┌──

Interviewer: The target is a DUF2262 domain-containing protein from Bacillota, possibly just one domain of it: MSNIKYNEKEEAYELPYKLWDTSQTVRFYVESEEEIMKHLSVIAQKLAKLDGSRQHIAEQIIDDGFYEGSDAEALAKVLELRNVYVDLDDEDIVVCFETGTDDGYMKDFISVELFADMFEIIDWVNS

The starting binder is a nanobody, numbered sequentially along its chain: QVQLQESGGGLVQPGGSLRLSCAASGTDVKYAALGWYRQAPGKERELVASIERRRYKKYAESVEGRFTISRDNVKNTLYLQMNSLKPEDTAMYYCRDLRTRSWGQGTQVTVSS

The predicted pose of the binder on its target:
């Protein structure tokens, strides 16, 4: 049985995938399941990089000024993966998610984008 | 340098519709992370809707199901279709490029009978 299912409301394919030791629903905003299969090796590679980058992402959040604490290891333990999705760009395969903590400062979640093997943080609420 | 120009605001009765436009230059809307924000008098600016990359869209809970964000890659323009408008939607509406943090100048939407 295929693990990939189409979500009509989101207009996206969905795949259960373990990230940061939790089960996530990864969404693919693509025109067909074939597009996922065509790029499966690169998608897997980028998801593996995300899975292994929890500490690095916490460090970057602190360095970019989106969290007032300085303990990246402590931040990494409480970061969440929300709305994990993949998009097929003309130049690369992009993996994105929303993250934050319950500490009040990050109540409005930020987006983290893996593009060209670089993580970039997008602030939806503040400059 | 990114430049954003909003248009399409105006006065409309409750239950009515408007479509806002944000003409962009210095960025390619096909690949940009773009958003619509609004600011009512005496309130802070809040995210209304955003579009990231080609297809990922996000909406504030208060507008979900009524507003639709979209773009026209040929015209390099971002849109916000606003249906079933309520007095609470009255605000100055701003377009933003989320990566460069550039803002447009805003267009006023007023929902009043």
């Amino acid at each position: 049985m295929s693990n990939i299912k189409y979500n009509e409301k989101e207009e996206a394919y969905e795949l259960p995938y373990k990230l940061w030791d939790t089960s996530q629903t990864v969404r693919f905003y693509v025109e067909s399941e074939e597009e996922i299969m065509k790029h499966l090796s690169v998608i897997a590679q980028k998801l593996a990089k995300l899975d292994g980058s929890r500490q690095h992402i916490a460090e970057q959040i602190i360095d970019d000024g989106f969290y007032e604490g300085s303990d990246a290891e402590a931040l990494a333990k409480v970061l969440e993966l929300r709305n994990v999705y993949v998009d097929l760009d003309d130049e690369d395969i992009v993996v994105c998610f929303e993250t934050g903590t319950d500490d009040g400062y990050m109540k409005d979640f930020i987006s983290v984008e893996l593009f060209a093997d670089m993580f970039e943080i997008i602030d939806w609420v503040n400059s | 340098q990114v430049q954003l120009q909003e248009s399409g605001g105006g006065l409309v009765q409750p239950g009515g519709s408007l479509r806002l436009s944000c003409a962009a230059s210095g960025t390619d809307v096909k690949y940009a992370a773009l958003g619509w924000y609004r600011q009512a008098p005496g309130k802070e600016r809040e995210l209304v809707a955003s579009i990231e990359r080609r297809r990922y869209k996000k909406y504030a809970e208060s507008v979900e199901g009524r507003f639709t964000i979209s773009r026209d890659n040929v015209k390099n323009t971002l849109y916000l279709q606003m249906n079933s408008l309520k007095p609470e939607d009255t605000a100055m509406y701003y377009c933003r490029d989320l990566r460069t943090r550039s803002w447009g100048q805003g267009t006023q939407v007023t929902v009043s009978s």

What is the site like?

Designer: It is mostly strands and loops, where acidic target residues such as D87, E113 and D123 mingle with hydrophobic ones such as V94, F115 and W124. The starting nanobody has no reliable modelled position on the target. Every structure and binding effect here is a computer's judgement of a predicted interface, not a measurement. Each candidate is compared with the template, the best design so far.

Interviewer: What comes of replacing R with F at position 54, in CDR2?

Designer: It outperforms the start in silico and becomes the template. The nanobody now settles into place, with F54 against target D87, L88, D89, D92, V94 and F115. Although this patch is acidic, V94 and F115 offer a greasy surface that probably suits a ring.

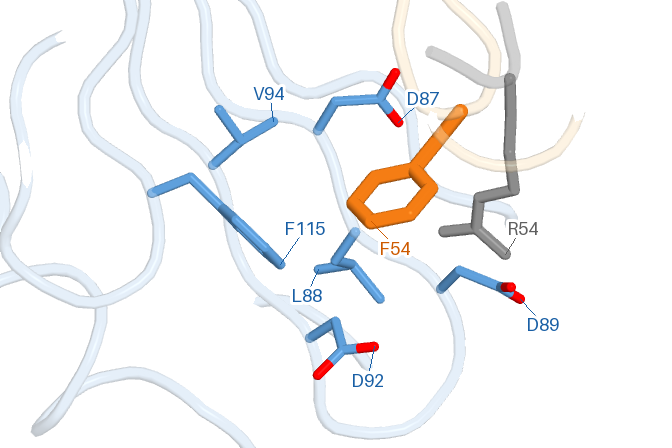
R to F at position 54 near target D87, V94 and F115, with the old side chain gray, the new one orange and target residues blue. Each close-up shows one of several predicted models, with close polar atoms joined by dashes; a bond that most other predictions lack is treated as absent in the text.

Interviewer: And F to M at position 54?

└──

Output the complete listing exactly as it appears, except for the images.

Interviewer: The target is a DUF2262 domain-containing protein from Bacillota, possibly just one domain of it: MSNIKYNEKEEAYELPYKLWDTSQTVRFYVESEEEIMKHLSVIAQKLAKLDGSRQHIAEQIIDDGFYEGSDAEALAKVLELRNVYVDLDDEDIVVCFETGTDDGYMKDFISVELFADMFEIIDWVNS

The starting binder is a nanobody, numbered sequentially along its chain: QVQLQESGGGLVQPGGSLRLSCAASGTDVKYAALGWYRQAPGKERELVASIERRRYKKYAESVEGRFTISRDNVKNTLYLQMNSLKPEDTAMYYCRDLRTRSWGQGTQVTVSS

The predicted pose of the binder on its target:
């Protein structure tokens, strides 16, 4: 049985995938399941990089000024993966998610984008 | 340098519709992370809707199901279709490029009978 299912409301394919030791629903905003299969090796590679980058992402959040604490290891333990999705760009395969903590400062979640093997943080609420 | 120009605001009765436009230059809307924000008098600016990359869209809970964000890659323009408008939607509406943090100048939407 295929693990990939189409979500009509989101207009996206969905795949259960373990990230940061939790089960996530990864969404693919693509025109067909074939597009996922065509790029499966690169998608897997980028998801593996995300899975292994929890500490690095916490460090970057602190360095970019989106969290007032300085303990990246402590931040990494409480970061969440929300709305994990993949998009097929003309130049690369992009993996994105929303993250934050319950500490009040990050109540409005930020987006983290893996593009060209670089993580970039997008602030939806503040400059 | 990114430049954003909003248009399409105006006065409309409750239950009515408007479509806002944000003409962009210095960025390619096909690949940009773009958003619509609004600011009512005496309130802070809040995210209304955003579009990231080609297809990922996000909406504030208060507008979900009524507003639709979209773009026209040929015209390099971002849109916000606003249906079933309520007095609470009255605000100055701003377009933003989320990566460069550039803002447009805003267009006023007023929902009043």
């Amino acid at each position: 049985m295929s693990n990939i299912k189409y979500n009509e409301k989101e207009e996206a394919y969905e795949l259960p995938y373990k990230l940061w030791d939790t089960s996530q629903t990864v969404r693919f905003y693509v025109e067909s399941e074939e597009e996922i299969m065509k790029h499966l090796s690169v998608i897997a590679q980028k998801l593996a990089k995300l899975d292994g980058s929890r500490q690095h992402i916490a460090e970057q959040i602190i360095d970019d000024g989106f969290y007032e604490g300085s303990d990246a290891e402590a931040l990494a333990k409480v970061l969440e993966l929300r709305n994990v999705y993949v998009d097929l760009d003309d130049e690369d395969i992009v993996v994105c998610f929303e993250t934050g903590t319950d500490d009040g400062y990050m109540k409005d979640f930020i987006s983290v984008e893996l593009f060209a093997d670089m993580f970039e943080i997008i602030d939806w609420v503040n400059s | 340098q990114v430049q954003l120009q909003e248009s399409g605001g105006g006065l409309v009765q409750p239950g009515g519709s408007l479509r806002l436009s944000c003409a962009a230059s210095g960025t390619d809307v096909k690949y940009a992370a773009l958003g619509w924000y609004r600011q009512a008098p005496g309130k802070e600016r809040e995210l209304v809707a955003s579009i990231e990359r080609r297809r990922y869209k996000k909406y504030a809970e208060s507008v979900e199901g009524r507003f639709t964000i979209s773009r026209d890659n040929v015209k390099n323009t971002l849109y916000l279709q606003m249906n079933s408008l309520k007095p609470e939607d009255t605000a100055m509406y701003y377009c933003r490029d989320l990566r460069t943090r550039s803002w447009g100048q805003g267009t006023q939407v007023t929902v009043s009978s």

What is the site like?

Designer: It is mostly strands and loops, where acidic target residues such as D87, E113 and D123 mingle with hydrophobic ones such as V94, F115 and W124. The starting nanobody has no reliable modelled position on the target. Every structure and binding effect here is a computer's judgement of a predicted interface, not a measurement. Each candidate is compared with the template, the best design so far.

Interviewer: What comes of replacing R with F at position 54, in CDR2?

Designer: It outperforms the start in silico and becomes the template. The nanobody now settles into place, with F54 against target D87, L88, D89, D92, V94 and F115. Although this patch is acidic, V94 and F115 offer a greasy surface that probably suits a ring.

R to F at position 54 near target D87, V94 and F115, with the old side chain gray, the new one orange and target residues blue. Each close-up shows one of several predicted models, with close polar atoms joined by dashes; a bond that most other predictions lack is treated as absent in the text.

Interviewer: And F to M at position 54?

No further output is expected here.